> _Records shown_:
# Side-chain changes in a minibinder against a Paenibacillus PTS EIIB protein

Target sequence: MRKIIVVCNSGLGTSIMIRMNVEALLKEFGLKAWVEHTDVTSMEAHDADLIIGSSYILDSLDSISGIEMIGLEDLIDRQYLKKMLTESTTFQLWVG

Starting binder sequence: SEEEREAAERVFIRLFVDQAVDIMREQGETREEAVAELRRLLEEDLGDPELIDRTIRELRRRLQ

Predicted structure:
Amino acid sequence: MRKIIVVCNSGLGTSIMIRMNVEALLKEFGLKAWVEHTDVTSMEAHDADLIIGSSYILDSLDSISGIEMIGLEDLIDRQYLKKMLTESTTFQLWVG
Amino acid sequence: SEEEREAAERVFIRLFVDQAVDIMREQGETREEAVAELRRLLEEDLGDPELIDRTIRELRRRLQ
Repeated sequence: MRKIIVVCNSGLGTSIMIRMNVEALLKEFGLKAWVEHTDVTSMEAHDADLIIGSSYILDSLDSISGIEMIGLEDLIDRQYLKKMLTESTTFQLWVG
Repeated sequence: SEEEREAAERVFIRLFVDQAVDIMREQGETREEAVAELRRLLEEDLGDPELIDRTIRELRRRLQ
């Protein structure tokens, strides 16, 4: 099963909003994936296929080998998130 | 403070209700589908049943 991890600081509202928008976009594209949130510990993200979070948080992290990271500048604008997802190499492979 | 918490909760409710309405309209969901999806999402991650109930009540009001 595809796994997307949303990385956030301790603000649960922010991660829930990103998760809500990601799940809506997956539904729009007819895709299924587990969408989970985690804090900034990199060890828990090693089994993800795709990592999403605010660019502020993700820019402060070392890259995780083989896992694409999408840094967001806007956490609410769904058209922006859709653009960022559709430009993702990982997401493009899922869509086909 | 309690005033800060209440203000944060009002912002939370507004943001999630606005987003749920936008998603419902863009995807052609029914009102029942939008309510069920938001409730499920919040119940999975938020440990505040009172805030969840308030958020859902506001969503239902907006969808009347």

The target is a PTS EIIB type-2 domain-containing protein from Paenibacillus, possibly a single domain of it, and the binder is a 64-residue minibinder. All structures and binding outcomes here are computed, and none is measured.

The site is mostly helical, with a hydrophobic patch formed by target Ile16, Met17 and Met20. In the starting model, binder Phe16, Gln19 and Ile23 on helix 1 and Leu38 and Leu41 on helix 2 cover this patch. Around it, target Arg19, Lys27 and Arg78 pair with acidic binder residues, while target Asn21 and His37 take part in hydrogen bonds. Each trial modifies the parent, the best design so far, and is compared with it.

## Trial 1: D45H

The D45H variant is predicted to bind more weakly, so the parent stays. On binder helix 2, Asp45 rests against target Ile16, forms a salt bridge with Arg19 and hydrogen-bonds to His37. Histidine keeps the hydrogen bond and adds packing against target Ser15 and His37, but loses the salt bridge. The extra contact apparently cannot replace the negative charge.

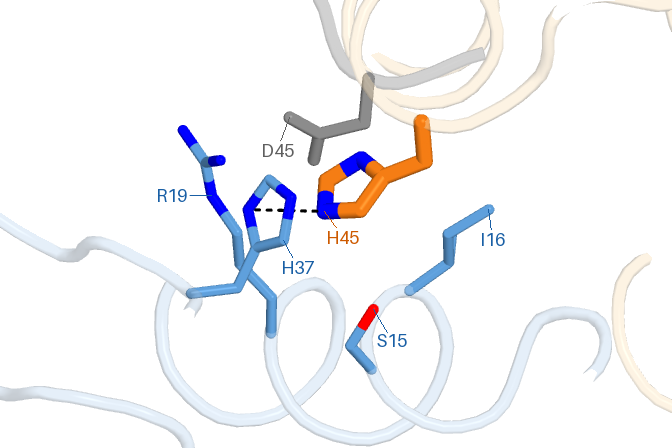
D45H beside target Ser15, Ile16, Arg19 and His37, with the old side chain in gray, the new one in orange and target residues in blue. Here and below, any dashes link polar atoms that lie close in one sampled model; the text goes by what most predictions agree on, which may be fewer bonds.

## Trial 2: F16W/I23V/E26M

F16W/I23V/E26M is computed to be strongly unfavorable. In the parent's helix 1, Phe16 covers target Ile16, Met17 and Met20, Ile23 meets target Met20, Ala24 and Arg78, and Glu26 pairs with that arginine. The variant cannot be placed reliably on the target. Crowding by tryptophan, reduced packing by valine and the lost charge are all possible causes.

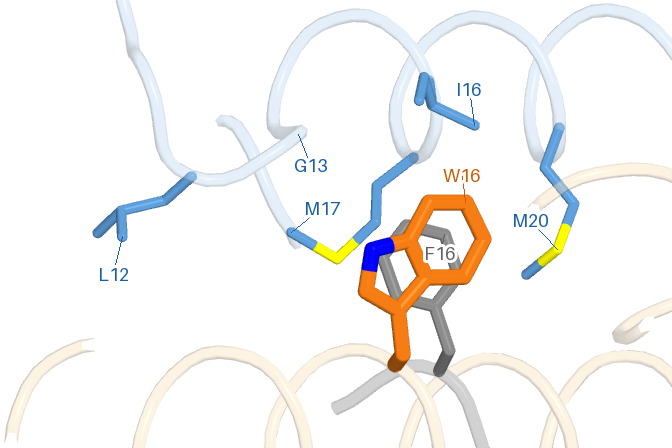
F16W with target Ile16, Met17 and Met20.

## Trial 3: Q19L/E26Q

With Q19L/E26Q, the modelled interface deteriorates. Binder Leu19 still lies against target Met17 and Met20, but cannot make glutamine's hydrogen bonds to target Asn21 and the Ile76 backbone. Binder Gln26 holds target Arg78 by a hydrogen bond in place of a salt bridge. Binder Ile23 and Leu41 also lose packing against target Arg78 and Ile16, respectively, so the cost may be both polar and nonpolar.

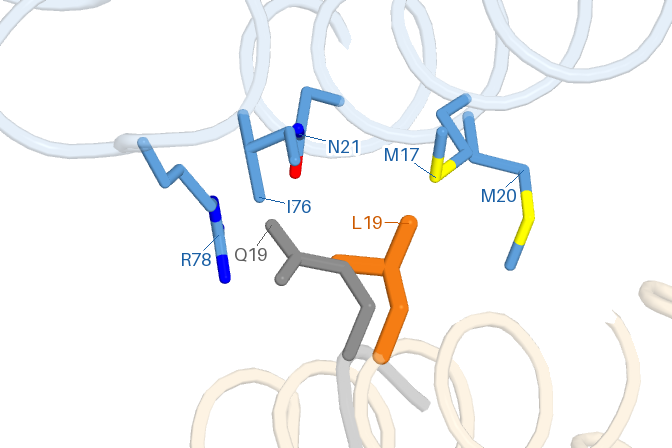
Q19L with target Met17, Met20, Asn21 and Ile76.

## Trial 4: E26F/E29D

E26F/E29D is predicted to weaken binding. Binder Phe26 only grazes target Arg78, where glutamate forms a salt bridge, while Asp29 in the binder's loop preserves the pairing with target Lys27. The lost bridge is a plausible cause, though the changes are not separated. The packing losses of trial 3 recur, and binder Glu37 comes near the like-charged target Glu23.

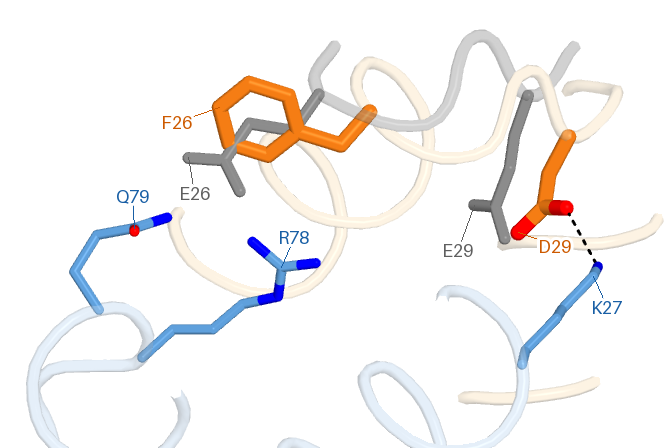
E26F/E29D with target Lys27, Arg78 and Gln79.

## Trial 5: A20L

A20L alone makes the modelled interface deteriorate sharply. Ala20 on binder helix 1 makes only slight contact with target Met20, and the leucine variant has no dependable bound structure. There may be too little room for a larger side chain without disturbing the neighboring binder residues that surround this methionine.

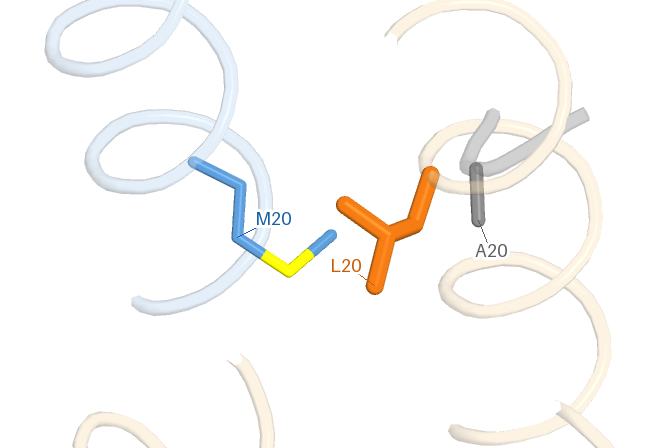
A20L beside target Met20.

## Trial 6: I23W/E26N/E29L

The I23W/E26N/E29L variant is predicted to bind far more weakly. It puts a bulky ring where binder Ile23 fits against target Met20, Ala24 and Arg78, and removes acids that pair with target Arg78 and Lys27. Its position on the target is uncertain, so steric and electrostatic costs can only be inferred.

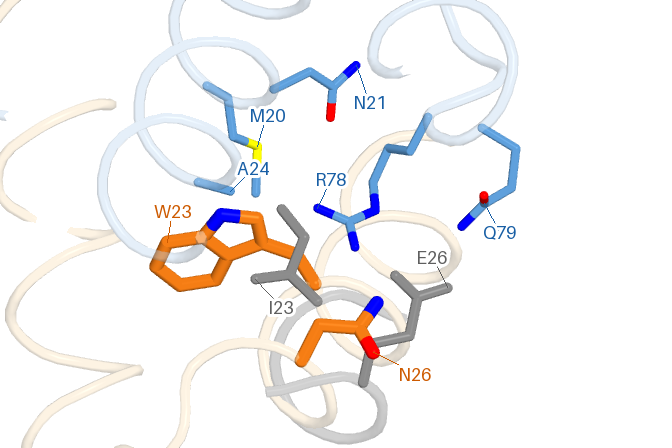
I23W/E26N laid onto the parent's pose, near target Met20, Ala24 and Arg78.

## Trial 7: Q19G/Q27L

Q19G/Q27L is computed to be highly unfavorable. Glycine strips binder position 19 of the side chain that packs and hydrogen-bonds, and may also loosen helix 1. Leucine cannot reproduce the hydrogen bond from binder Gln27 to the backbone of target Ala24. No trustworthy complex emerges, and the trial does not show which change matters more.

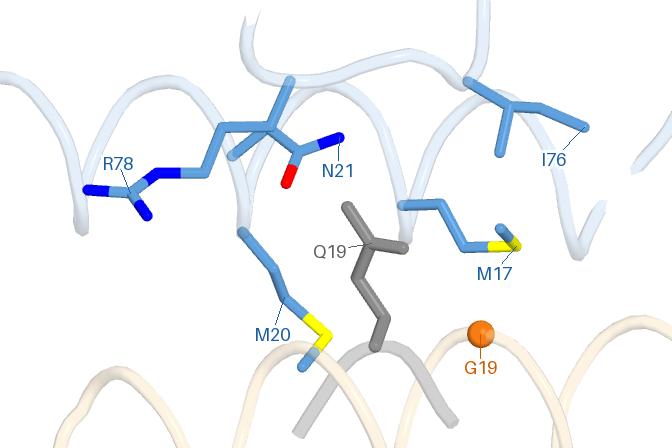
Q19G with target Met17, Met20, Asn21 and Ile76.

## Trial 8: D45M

> _What to work on_: Treat the line with "A20L beside target Met20." as the start and the line with "## Trial 7: Q19G/Q27L" as the end, and return exactly that span of the data above, both ends included, without pictures.

> _Completed task_:
A20L beside target Met20.

## Trial 6: I23W/E26N/E29L

The I23W/E26N/E29L variant is predicted to bind far more weakly. It puts a bulky ring where binder Ile23 fits against target Met20, Ala24 and Arg78, and removes acids that pair with target Arg78 and Lys27. Its position on the target is uncertain, so steric and electrostatic costs can only be inferred.

I23W/E26N laid onto the parent's pose, near target Met20, Ala24 and Arg78.

## Trial 7: Q19G/Q27L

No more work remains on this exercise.